STORED DATA =>

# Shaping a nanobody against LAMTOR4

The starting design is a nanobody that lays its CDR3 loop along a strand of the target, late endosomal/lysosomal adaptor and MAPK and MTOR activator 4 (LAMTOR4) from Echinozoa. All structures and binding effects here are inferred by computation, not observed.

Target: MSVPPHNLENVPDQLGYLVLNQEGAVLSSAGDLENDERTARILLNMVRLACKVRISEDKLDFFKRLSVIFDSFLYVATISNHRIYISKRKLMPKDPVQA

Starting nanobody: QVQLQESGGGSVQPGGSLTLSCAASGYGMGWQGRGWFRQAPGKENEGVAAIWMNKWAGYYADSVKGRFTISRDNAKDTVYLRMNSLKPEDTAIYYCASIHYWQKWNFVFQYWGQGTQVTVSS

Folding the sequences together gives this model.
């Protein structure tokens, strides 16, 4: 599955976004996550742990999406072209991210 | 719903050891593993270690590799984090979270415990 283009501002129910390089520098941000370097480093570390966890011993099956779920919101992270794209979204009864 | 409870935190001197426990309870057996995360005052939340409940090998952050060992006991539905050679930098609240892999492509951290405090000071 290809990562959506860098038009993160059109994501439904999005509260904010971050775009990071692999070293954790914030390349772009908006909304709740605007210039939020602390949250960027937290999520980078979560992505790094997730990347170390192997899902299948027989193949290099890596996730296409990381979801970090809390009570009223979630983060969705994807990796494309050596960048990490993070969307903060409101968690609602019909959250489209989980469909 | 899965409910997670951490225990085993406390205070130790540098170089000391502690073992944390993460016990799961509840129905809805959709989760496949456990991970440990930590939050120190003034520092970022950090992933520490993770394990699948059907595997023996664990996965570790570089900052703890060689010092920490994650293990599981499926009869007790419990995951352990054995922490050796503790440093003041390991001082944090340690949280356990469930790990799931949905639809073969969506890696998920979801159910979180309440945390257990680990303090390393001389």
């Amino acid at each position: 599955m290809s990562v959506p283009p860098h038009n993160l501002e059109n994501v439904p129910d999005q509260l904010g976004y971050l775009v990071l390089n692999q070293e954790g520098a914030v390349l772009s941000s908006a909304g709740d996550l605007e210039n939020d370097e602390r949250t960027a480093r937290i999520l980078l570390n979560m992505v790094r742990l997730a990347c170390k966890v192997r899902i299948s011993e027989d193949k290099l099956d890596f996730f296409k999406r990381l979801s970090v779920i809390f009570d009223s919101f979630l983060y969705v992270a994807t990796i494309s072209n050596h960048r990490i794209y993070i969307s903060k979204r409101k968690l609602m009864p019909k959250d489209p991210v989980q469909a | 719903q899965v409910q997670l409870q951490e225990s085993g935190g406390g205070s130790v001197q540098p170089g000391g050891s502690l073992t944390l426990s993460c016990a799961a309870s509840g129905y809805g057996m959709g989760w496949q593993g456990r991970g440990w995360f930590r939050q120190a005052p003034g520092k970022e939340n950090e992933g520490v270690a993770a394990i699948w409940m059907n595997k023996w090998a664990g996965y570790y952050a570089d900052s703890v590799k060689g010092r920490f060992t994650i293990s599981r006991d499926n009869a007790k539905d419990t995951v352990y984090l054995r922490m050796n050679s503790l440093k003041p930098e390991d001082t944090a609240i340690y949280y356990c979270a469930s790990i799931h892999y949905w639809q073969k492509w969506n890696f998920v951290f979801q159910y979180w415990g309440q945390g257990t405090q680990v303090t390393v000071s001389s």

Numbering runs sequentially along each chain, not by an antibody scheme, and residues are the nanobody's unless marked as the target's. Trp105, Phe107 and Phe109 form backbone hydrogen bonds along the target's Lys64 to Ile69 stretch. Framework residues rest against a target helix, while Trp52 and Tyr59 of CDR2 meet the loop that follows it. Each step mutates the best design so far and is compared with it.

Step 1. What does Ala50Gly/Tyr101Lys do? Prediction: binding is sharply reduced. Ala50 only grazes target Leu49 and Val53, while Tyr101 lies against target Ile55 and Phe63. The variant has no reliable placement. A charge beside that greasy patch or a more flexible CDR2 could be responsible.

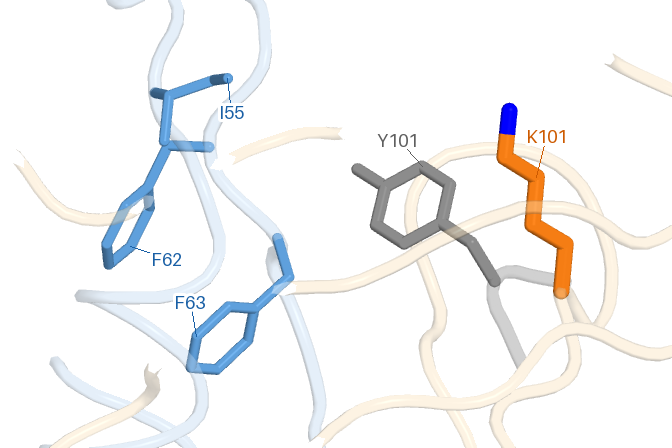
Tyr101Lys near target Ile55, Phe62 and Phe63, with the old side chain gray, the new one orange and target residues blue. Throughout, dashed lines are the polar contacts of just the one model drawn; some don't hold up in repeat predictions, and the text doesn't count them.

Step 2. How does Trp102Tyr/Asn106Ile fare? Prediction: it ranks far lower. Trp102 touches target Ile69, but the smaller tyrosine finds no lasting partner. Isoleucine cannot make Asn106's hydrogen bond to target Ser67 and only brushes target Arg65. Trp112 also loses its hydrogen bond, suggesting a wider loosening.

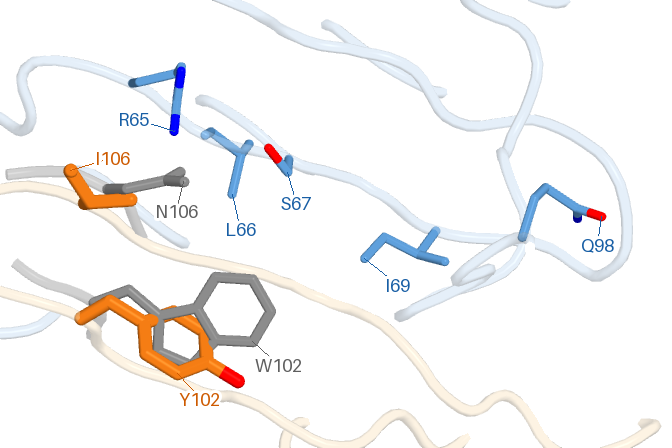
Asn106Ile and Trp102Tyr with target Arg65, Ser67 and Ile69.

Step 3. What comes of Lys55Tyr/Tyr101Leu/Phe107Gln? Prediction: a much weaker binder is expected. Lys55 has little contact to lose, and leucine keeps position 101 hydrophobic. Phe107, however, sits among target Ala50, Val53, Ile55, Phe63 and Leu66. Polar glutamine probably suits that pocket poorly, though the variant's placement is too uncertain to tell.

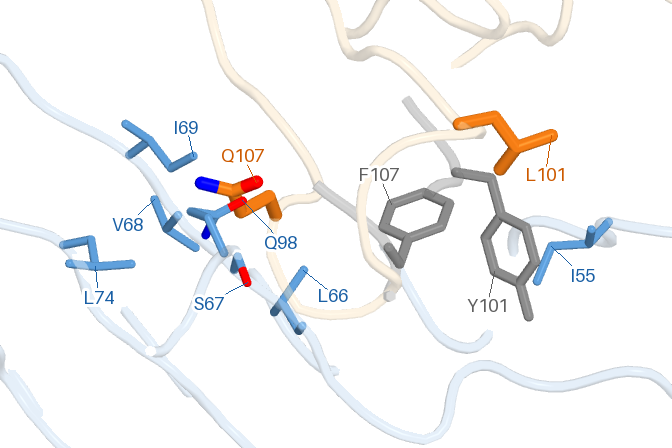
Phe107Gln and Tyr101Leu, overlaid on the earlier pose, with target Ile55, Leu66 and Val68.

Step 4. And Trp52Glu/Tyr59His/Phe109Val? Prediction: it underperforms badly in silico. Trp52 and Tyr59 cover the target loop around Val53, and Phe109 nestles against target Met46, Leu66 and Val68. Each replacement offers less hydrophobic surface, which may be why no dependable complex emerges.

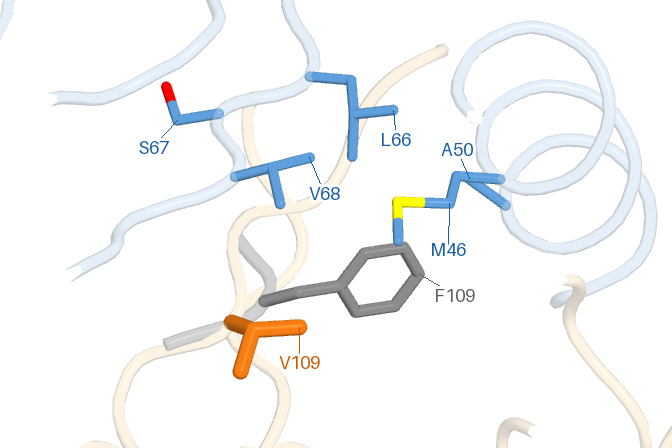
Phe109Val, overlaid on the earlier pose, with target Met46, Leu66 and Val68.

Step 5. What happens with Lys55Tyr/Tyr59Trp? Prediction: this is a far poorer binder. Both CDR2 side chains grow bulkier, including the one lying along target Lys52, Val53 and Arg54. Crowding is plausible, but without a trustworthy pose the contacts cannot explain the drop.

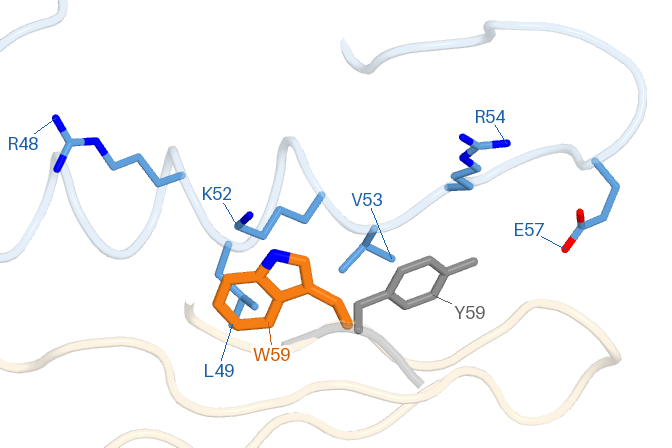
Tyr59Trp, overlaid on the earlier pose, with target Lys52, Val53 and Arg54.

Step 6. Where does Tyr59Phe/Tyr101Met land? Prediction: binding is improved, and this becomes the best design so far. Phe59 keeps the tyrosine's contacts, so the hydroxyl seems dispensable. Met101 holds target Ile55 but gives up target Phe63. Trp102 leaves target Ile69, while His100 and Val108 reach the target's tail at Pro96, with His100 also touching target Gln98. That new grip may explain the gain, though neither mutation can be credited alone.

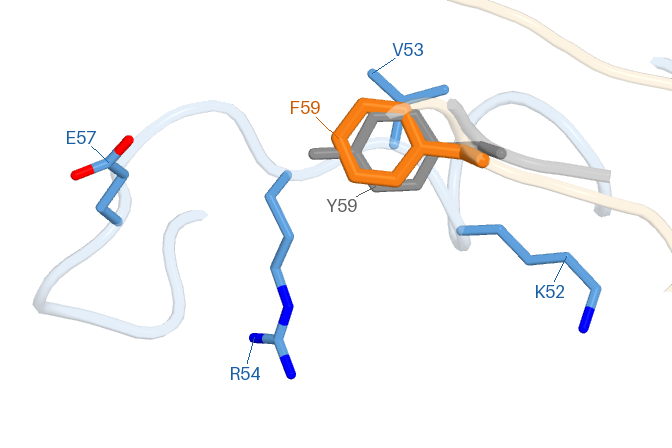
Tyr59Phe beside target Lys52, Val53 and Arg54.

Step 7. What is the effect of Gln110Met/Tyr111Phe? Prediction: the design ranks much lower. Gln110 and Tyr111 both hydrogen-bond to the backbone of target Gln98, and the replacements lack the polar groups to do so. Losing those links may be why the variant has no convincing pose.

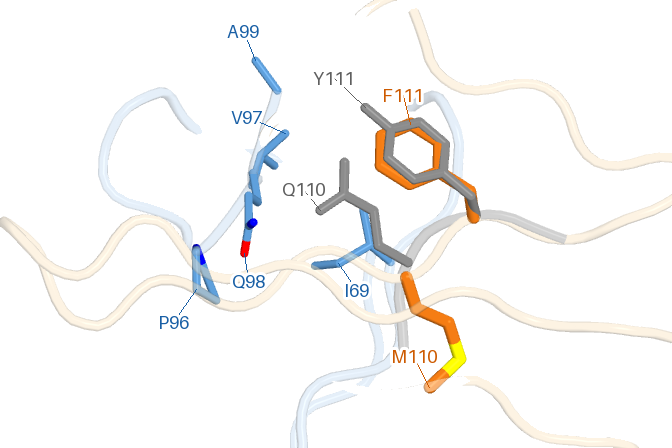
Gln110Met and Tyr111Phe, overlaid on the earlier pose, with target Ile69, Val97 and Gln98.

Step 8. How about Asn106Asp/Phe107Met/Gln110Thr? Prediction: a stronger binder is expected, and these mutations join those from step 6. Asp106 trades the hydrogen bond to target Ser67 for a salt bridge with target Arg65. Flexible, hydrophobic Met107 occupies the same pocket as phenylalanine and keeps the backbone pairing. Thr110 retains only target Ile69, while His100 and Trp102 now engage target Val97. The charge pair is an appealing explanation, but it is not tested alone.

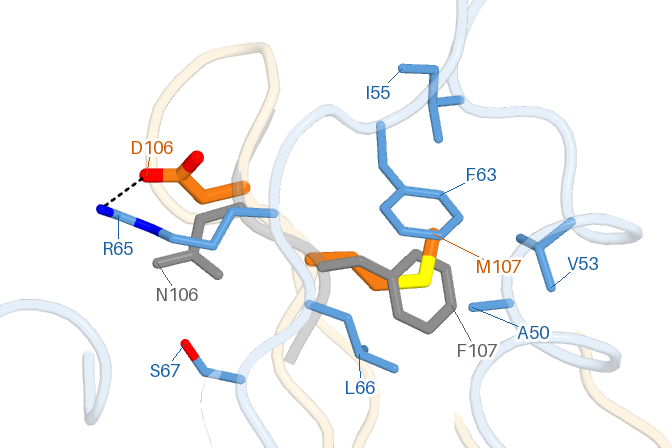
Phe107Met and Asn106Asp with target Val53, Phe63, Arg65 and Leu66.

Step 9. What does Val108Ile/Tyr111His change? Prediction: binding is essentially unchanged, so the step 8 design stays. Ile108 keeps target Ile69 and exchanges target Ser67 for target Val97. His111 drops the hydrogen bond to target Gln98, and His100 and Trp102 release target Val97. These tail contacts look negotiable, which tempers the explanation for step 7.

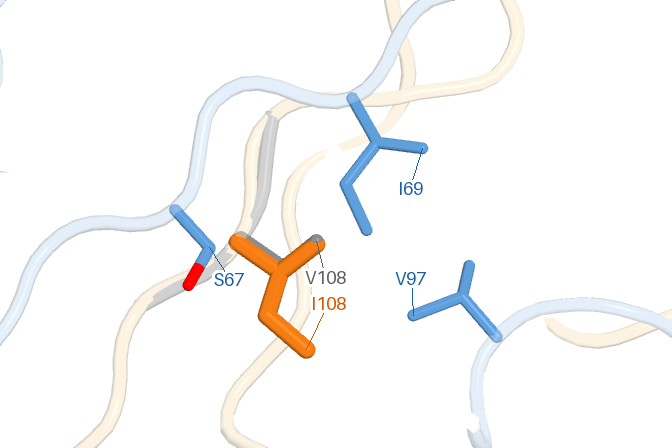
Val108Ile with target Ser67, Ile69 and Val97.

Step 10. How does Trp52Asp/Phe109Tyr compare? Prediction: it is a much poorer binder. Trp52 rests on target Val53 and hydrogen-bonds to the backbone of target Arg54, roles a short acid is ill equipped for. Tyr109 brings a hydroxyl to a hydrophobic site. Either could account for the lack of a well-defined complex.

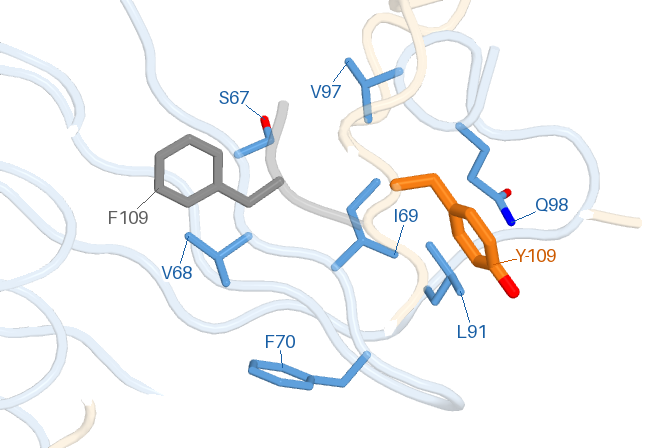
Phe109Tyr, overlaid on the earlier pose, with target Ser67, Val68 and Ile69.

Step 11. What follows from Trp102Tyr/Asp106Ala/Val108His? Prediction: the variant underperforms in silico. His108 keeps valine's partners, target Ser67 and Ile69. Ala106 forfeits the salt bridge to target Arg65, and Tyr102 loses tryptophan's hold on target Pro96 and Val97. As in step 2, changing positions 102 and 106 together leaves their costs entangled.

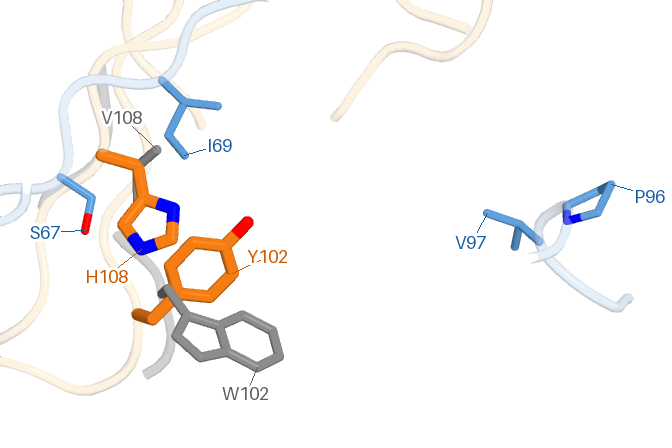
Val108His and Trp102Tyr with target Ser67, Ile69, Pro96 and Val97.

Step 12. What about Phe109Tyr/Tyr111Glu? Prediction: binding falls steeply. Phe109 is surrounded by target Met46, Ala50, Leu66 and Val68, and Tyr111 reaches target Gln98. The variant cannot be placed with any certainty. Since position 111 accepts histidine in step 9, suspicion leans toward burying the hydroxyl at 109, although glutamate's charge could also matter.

WHAT THE TASK REQUIRES => Retype, exactly and with nothing added, the lines of the material above from the first through the one that contains "Folding the sequences".

RESPONSE AREA =>
# Shaping a nanobody against LAMTOR4

The starting design is a nanobody that lays its CDR3 loop along a strand of the target, late endosomal/lysosomal adaptor and MAPK and MTOR activator 4 (LAMTOR4) from Echinozoa. All structures and binding effects here are inferred by computation, not observed.

Target: MSVPPHNLENVPDQLGYLVLNQEGAVLSSAGDLENDERTARILLNMVRLACKVRISEDKLDFFKRLSVIFDSFLYVATISNHRIYISKRKLMPKDPVQA

Starting nanobody: QVQLQESGGGSVQPGGSLTLSCAASGYGMGWQGRGWFRQAPGKENEGVAAIWMNKWAGYYADSVKGRFTISRDNAKDTVYLRMNSLKPEDTAIYYCASIHYWQKWNFVFQYWGQGTQVTVSS

Folding the sequences together gives this model.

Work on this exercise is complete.